The Church here seems to be both resolute and humble. One young man I chatted with at length who wishes to join a Religious Order, said “all I want to do is serve people. How or where is secondary.” That’s the spirit of generosity that breaths joy into a vocation.

Last Saturday I was asked to preside and preach at the Vigil Mass in a Vinh parish. I knew participation at Mass was high in this area of Vietnam but what awaited me was beyond any expectation I had.

Numbers themselves can impress but it was the spirit of the people’s participation that struck me most. In this area (and others) of middle Vietnam everyone goes to Mass. The weekend question is which Mass shall we go to, not shall we go to Mass. Thus entire families witness to each other in order to then witness to and serve the wider community. While Catholic identity is hugely strong in Vietnam there is not a ghetto mentality. Tea is shared with all neighbours no matter their religious or even political persuasion.

What about us in New Zealand? If those of us who get to Mass once a month came every second Sunday and those who come every second Sunday came every Sunday our parish communities would be transformed remarkably.

Yet we can let so much get in our way, or God’s way.

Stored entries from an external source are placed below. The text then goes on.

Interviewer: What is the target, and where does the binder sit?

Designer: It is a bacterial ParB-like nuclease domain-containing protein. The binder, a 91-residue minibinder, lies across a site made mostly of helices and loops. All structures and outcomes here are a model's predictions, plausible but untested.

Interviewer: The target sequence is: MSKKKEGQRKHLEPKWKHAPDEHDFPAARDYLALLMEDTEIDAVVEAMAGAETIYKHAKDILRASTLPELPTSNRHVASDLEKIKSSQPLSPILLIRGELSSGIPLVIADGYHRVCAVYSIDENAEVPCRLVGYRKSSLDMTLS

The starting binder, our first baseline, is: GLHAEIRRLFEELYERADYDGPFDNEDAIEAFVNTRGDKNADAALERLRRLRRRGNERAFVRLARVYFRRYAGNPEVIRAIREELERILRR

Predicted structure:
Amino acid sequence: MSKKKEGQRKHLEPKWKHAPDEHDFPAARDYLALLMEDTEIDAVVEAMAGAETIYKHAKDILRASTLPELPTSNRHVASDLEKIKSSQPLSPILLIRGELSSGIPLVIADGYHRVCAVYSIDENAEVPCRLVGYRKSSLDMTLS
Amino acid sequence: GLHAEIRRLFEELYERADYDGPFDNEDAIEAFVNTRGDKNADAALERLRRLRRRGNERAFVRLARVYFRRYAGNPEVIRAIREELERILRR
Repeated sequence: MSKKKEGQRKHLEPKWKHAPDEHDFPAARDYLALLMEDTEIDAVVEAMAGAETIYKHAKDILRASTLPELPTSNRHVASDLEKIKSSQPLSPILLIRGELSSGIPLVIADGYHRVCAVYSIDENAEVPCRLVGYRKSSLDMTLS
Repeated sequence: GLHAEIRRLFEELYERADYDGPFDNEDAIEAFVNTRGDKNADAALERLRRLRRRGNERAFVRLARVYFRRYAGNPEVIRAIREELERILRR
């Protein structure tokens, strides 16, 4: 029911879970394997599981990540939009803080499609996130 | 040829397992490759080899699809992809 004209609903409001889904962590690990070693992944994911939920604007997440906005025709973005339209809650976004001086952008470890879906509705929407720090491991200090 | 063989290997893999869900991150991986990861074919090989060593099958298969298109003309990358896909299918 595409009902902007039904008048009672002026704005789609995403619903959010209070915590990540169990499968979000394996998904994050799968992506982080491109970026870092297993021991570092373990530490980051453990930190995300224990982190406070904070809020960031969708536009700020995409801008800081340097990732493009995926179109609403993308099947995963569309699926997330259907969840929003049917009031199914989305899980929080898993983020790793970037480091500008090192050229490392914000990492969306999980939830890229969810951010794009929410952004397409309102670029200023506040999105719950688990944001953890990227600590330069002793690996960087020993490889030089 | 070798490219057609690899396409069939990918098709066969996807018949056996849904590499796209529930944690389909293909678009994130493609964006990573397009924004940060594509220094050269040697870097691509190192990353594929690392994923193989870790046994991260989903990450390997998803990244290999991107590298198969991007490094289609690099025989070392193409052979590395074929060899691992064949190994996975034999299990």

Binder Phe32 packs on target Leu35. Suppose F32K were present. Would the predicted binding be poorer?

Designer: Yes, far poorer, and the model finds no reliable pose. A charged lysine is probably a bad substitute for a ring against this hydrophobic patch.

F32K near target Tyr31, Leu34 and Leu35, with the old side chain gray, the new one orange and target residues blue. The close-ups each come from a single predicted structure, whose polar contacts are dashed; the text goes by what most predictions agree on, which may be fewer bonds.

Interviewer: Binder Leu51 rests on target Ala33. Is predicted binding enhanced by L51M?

I’ve been noting in my Lenten homilies that the obstacles or better put distractions to Mass are not bad things. In fact, they are good – sport, sleeping in, coffee, friends, work, shopping – but we do need to ponder deeply on why good things are not substitutes for God. The creation story itself teaches this: all the garden of Eden was good but two trees were essential (they were reserved to God because God, far from wanting to exclude, wanted to remain essential to us; at work among us). Even the good cannot replace the essential. So, if we get our one hour of Sunday Mass a week (where God is essentially present to us) fixed in our schedule then all the rest falls into its proper place and order.